Foto bij 160 - Emma

Hearing Lucien talk about his past makes me happy. Just to see his face change as he tells me little things, but also because I get to learn new things about him I didn't know before.
"My parents have a piano in their house, too, but I was always too impatient to learn," I smile, returning to the conversation we were just having after a bit of very comfortable silence. "Louis was good at it, though, and I think my dad can play too, but I can't say I've seen him do it as far as I can remember."
I look up at Lucien, seeing him with a sentimental but happy smile on his face.
"Maybe you can teach me one day."
"Do you have the patience now?" he teases, twirling a single curl around his finger, "because if not, I think I must pass."
"I think so," I roll my eyes at him, but lovingly, "I'll at least try my best if that means you'll teach me."
I can imagine the two of us at my parents' house, behind the very old piano stuffed away beside the bookshelf in their living room, him trying to teach me certain notes. Mum in the kitchen, dad smoking a cigar outside with Charles as my younger siblings wander around the house, wondering when dinner is going to be ready and if Lucien could possibly help them out with their instagram following.
It's a happy thought. Our worlds might be very different, I think he'd fit into mine perfectly. Mum would love him, there's no doubt about it. He's genuine and kind, has perfect French manners and is a true gentleman. Dad's happy as long as I'm taken care of, probably glad I'm bringing home a nice bloke who makes money. I already know Charles likes him, and I'm sure so would my other siblings, even if it's just because Lucien is cool.
Louis would have loved him, too. They have the same kind of humour, the same way of interacting with other people. Kind, with a special charm about them.
"Penny for your thoughts?" he asks me once again, tapping my nose softly. We've both been quiet for a while, so it's a perfect way to return to conversation.

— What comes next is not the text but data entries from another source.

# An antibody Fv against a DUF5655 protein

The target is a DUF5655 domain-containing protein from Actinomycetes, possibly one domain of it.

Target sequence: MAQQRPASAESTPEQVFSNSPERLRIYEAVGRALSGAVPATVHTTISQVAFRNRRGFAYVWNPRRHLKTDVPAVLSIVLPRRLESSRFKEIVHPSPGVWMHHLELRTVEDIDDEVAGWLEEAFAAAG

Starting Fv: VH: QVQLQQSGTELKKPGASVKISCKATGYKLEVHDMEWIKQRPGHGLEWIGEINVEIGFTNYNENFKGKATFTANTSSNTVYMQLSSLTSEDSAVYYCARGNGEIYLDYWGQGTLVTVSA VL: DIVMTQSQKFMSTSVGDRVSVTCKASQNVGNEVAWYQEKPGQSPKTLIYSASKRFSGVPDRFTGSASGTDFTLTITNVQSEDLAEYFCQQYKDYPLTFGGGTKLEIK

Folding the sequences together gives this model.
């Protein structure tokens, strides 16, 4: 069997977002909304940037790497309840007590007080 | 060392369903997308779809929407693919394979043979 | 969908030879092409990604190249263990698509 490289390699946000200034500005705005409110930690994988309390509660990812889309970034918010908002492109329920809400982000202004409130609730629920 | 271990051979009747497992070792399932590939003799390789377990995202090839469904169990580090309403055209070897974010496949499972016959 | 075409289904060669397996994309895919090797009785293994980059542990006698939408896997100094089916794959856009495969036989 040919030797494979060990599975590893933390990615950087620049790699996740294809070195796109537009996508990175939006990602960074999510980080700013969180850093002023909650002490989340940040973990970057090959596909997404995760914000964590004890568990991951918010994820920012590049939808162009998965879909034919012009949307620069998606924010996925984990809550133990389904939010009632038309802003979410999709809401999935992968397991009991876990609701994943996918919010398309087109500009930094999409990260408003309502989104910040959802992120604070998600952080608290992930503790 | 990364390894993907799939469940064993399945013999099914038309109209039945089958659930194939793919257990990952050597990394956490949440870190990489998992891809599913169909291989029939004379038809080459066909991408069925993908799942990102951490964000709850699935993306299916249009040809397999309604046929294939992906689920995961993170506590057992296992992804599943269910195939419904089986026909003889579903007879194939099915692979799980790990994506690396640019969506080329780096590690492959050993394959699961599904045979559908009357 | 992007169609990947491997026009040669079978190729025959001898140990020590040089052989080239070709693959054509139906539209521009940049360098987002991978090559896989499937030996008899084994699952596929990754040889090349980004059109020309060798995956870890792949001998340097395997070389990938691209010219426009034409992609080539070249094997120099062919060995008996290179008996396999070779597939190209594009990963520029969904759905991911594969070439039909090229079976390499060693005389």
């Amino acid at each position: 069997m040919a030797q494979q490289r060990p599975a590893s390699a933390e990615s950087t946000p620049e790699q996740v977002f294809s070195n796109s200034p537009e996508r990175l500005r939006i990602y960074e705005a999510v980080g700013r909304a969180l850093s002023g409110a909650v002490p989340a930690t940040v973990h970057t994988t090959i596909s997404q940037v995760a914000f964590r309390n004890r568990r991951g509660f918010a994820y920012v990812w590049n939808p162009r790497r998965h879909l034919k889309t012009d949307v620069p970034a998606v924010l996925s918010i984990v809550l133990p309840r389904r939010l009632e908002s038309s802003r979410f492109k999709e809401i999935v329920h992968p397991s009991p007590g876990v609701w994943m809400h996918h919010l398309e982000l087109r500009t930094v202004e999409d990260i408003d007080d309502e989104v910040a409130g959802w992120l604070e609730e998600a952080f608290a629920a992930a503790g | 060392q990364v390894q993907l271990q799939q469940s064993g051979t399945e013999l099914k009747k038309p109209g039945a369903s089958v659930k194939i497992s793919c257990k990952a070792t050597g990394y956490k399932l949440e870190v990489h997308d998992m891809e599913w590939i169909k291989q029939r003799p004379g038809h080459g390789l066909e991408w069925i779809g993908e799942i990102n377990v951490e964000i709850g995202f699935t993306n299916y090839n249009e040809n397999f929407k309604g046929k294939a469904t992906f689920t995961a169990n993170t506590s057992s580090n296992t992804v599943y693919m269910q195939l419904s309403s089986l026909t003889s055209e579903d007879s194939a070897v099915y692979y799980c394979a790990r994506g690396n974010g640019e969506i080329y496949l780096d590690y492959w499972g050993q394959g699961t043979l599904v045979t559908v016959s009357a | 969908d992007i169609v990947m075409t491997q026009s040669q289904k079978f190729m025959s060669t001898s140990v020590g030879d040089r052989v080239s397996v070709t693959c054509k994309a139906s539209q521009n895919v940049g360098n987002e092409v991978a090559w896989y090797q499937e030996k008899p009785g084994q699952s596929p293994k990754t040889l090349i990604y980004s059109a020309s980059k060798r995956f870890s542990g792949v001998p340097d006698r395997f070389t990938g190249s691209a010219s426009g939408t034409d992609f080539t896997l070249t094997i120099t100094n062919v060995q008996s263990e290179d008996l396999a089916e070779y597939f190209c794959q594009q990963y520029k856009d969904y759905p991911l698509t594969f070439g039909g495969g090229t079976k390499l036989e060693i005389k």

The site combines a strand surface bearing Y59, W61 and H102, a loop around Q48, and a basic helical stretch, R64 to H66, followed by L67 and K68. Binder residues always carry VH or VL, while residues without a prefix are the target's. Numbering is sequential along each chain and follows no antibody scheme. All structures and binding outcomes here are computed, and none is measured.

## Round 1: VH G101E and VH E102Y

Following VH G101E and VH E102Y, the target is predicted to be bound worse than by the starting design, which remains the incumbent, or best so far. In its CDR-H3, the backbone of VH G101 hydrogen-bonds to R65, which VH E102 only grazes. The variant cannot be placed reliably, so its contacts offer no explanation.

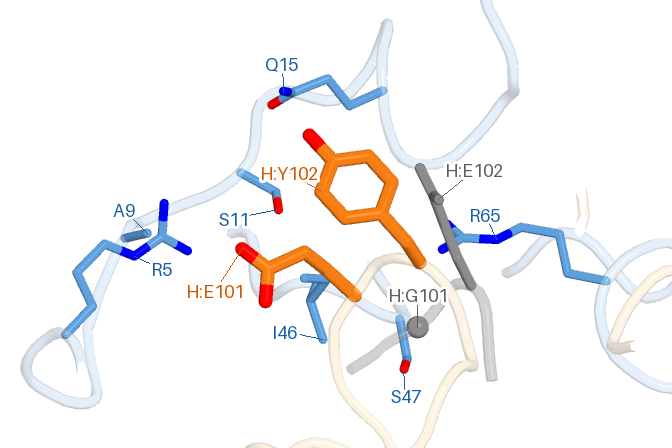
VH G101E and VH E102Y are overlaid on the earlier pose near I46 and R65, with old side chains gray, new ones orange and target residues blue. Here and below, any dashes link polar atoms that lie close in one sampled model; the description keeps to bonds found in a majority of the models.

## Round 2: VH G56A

"I was thinking about you meeting my family," I confess, "and how much I think they'd like you." It's weird, I immediately realise, because I've already met all of Lucien's close family. His father, in the least fortunate way, and his sister, also not quite fortunate.

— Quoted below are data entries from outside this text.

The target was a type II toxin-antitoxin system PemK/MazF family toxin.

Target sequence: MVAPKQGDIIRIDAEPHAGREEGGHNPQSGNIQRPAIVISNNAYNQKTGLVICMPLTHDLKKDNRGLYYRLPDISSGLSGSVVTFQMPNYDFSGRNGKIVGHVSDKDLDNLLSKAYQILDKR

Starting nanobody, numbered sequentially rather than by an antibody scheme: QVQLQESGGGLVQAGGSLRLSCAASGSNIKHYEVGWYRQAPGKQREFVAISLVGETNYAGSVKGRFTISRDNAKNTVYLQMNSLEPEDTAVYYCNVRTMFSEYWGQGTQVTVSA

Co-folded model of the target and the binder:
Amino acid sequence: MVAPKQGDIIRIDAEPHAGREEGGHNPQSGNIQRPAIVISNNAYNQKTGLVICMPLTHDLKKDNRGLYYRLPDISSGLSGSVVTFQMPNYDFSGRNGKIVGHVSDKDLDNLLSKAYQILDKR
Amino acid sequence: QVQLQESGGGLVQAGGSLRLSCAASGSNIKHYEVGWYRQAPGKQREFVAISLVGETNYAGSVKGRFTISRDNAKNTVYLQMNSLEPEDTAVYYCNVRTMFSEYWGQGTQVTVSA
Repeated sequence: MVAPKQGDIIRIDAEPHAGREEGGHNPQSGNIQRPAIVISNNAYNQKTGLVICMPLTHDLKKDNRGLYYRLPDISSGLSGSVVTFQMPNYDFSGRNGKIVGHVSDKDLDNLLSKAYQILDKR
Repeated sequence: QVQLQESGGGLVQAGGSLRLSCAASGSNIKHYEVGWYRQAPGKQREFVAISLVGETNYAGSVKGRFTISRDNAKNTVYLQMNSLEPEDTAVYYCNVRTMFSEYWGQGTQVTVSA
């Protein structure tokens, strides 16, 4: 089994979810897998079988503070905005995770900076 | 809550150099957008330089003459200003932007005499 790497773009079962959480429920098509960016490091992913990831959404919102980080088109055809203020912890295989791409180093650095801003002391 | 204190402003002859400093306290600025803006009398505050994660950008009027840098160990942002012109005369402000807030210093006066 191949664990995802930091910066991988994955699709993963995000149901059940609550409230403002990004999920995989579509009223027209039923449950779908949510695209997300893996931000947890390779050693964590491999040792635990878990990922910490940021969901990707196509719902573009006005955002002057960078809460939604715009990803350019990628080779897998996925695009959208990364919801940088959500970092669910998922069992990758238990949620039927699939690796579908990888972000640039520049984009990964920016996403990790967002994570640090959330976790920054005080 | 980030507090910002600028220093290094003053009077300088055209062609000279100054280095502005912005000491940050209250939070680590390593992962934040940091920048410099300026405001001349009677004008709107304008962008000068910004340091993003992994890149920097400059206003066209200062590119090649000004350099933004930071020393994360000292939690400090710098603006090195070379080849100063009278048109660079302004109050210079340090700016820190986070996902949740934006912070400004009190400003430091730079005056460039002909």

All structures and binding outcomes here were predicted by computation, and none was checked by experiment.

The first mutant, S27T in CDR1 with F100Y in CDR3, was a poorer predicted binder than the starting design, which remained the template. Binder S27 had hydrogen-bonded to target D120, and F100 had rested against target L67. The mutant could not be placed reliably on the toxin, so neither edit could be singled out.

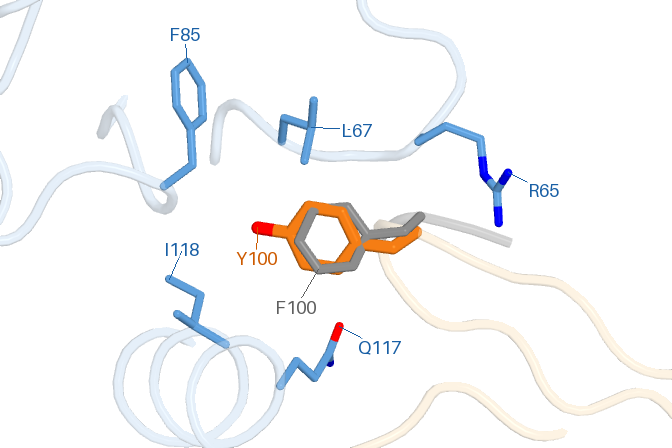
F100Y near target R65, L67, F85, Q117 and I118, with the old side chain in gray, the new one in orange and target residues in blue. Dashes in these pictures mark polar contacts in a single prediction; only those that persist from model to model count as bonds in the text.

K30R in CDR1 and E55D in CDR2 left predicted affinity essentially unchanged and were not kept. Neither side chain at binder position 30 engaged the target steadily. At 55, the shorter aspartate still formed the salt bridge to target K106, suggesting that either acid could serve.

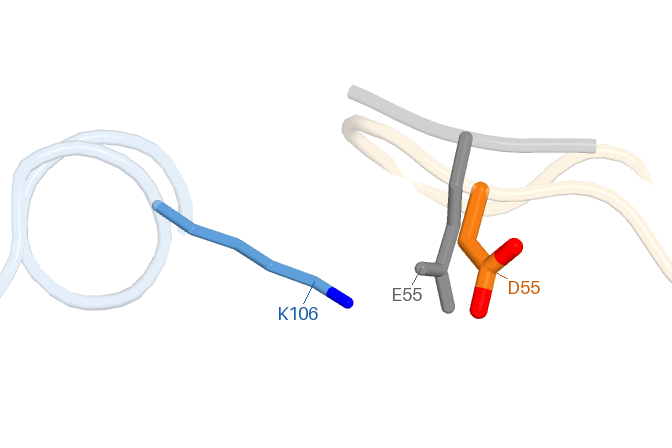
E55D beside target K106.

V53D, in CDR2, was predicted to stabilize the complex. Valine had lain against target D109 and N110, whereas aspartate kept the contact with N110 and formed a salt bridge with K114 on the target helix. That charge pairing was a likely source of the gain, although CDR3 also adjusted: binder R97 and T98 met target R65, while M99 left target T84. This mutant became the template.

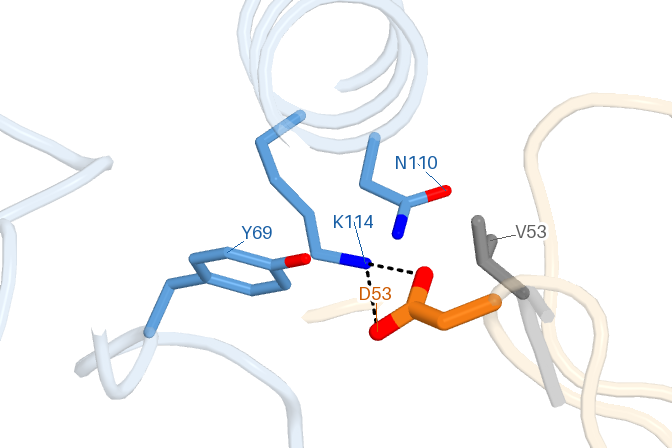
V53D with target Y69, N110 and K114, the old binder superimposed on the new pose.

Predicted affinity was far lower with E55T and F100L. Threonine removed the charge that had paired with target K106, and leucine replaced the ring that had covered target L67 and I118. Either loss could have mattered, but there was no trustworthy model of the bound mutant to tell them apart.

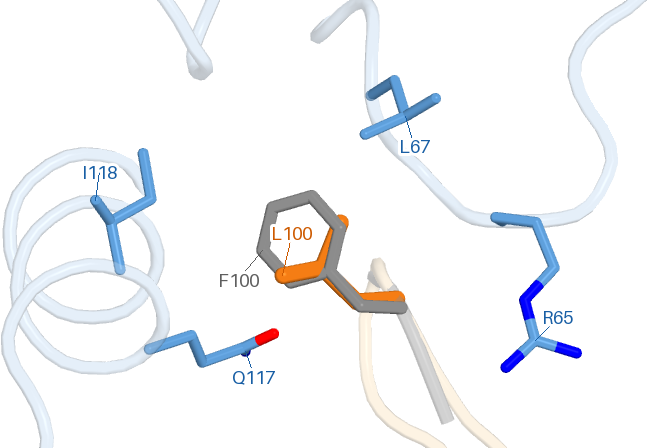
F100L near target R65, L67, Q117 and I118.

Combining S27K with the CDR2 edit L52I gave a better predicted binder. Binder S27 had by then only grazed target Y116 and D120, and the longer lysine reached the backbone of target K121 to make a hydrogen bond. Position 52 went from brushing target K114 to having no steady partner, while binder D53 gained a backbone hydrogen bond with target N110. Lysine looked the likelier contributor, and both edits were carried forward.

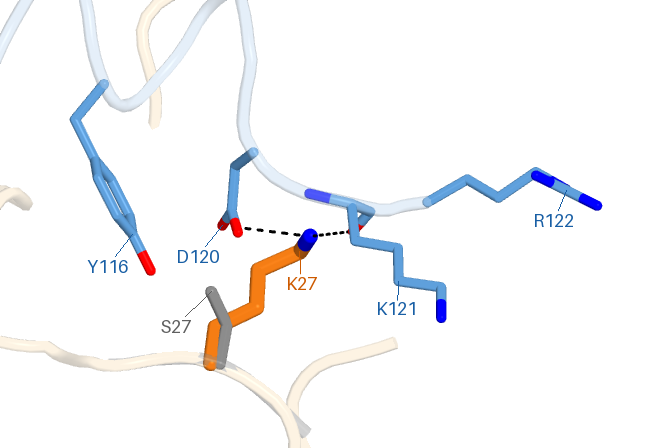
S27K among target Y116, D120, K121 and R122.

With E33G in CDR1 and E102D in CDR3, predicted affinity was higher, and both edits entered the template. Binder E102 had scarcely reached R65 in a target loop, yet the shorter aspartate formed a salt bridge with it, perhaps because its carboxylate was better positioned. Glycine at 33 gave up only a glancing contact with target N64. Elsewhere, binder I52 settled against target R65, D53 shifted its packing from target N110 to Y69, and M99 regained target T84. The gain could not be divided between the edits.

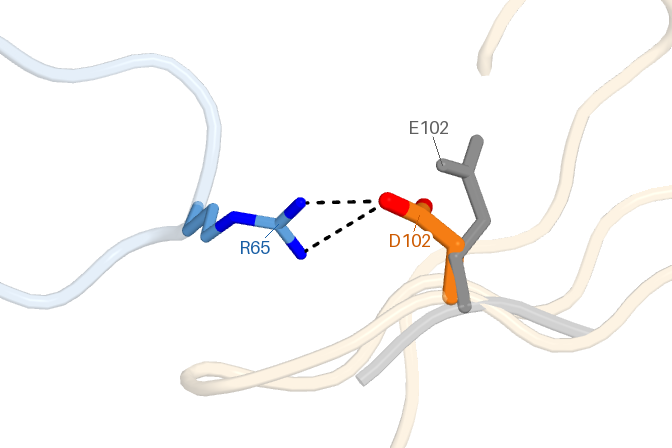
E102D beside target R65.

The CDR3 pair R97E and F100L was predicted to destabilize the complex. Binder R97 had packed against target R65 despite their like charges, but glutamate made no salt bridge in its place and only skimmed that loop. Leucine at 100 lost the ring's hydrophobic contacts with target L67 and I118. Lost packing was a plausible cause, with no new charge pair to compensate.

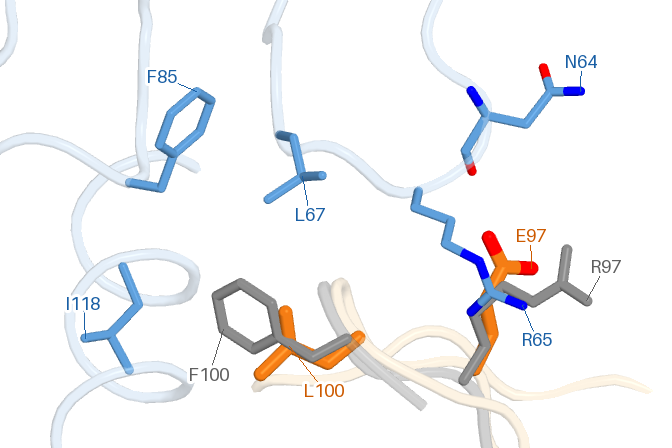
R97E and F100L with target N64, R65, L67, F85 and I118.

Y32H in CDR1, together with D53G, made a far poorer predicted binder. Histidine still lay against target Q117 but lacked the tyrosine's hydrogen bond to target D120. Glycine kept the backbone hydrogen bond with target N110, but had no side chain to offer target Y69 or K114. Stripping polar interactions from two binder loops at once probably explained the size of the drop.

"You think so?" I'm not sure if he's actually surprised or if he just needs the emotional confirmation, but I decide he deserves it anyway.
"Definitely. Mum's going to love you, especially if you compliment her cooking the way you compliment mine. She's a total sweetheart, so she'll probably like you more than she likes me in no time." I enjoy Lucien's embrace as he listens to me talk, softly tightening a little bit unconciously every once in a while, "You've already got Charles wrapped around your finger, so that's easy. Daniel will probably pretend he doesn't like you but just because he feels like that's what's cool, so he'll turn around in no time. And Beth and Phoebe will love you, even if it's just because they'll secretly be in love with you too, or for your following. Then dad... he's a tough one, but...," I smile at him. "I think you're quite familiar with hard to handle dads by now."

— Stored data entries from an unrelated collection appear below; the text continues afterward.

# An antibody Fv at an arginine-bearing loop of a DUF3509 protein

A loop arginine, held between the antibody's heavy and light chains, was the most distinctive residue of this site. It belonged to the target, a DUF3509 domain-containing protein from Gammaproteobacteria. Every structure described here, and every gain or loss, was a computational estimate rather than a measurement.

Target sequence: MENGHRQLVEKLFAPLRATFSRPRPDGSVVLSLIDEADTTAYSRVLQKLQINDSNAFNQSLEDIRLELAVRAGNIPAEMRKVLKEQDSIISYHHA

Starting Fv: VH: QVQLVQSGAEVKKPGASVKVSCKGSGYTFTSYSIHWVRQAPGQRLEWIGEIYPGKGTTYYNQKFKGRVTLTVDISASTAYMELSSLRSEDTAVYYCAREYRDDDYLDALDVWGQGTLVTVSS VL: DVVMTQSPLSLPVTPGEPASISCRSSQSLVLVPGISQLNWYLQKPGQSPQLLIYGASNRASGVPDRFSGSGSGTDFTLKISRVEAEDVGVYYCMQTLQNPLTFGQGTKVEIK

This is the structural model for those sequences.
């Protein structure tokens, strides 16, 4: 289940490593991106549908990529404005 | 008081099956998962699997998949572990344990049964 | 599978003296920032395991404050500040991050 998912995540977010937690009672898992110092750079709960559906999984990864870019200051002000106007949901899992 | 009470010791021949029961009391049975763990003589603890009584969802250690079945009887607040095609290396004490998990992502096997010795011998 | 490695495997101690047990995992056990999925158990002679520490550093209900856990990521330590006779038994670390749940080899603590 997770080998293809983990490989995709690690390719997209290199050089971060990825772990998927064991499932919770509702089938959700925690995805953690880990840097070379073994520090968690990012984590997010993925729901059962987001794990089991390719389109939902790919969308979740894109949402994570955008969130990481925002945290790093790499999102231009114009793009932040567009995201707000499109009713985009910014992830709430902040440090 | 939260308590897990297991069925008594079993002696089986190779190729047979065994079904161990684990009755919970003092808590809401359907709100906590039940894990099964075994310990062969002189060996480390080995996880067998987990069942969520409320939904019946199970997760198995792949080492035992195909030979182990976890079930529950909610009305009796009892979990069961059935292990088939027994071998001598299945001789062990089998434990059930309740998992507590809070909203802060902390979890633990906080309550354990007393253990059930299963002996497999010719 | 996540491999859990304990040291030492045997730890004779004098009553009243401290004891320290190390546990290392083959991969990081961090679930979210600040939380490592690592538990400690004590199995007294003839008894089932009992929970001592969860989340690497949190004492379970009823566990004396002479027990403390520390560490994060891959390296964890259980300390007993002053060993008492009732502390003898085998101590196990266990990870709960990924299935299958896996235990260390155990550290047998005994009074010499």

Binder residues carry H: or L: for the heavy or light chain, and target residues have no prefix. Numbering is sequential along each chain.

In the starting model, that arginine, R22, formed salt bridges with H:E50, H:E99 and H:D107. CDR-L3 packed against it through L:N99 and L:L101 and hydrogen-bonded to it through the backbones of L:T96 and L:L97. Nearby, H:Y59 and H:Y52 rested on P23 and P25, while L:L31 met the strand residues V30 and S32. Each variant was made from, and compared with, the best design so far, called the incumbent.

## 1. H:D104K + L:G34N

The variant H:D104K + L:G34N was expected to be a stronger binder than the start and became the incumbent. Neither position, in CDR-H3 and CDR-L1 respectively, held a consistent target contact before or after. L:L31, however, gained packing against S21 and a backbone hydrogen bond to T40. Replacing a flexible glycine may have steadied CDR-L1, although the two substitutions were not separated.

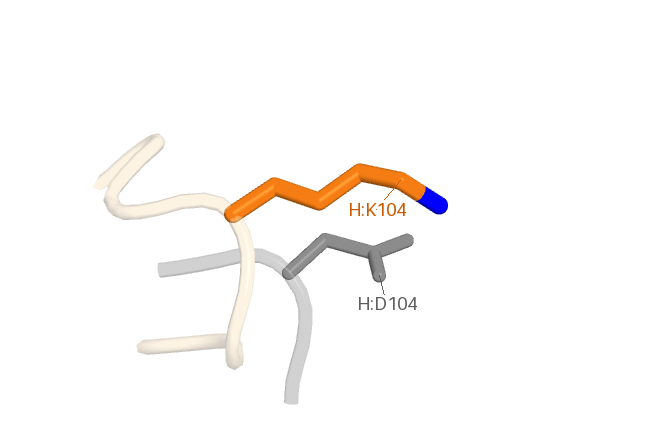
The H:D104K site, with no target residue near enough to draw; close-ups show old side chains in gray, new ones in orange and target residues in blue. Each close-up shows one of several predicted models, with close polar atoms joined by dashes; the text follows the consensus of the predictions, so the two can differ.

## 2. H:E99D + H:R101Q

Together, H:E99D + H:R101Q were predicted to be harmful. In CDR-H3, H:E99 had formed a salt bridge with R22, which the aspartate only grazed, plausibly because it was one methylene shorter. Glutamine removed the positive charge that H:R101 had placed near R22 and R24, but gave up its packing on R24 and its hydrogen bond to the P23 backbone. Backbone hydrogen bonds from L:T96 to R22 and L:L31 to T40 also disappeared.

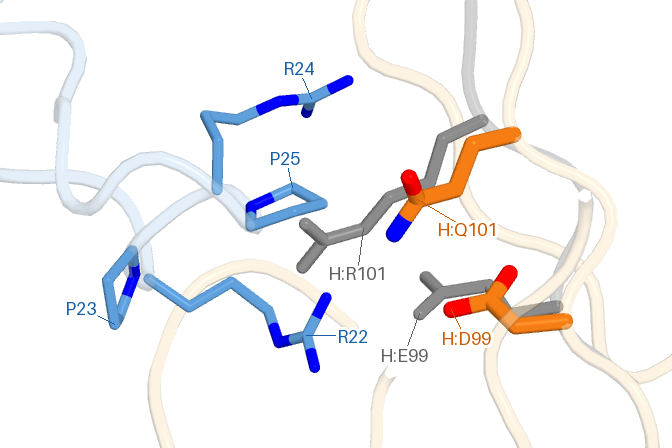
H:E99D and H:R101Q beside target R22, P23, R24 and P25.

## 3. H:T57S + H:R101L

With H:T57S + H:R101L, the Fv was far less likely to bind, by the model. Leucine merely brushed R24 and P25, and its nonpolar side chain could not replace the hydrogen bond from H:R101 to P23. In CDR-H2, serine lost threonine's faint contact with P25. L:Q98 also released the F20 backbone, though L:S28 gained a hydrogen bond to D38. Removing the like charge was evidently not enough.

      There's still music playing in the background but we've laid down on the couch, Lucien's body aching too much to stand. His couch is so much nicer than mine, even though I'd never admit to it to his face.
It's nice to be at his place for a change, even though it feels less.. cosy than mine. It's more clean, less personal, just all bigger and more modern. Very Lucien, probably.
"So, I feel like it's time to let you in on a secret," I'm laying on his chest, careful not to put too much pressure on him as he's playing with my hair. He looks at me with curiousity in his eyes.
I feel like, especially now that we're apparently opening up to each other more and more, it's time for me to share this. I don't know why I never have before, especially because it's not a weird thing for me to talk about. I talk to my clients about it all the time, preach the usefullness of it, yet I'm scared to admit to my boyfriend that I, too, am an avid user.
"Those secret meetings and appointments I've been going to?" His fingers stop dead in their tracks for a minute, as if I'm about to admit that I've been cheating on him with three other men, looking at me impatiently.
"I've been seeing a therapist," I've already told a bunch of other people this, but I still feel weird enclosing this information to Lucien, "frequently, ever since the whole Callum thing, but I wasn't a stranger before then either. She's been.. helping me, figure out why I do the things I do and why I'm still... well, the way I am, about certain things." Certain things like how terrified I am that Lucien will up and leave when he meets some tiny blonde, even though I know he isn't even into blondes. "And it's been really good. I've figured out a lot about myself with her help. I even realised how in love with you I was before I was willing to admit it to myself, and why I acted the way I did when I thought I was...," maybe the next step is her helping me to be able to say this word without hesitating, 'pregnant. She's just really helped me be a better person in some ways, and I really feel like it's helped me. Maybe...," I hesitate to say this, just because I have no clue how he'll take it, "you could go with me one day."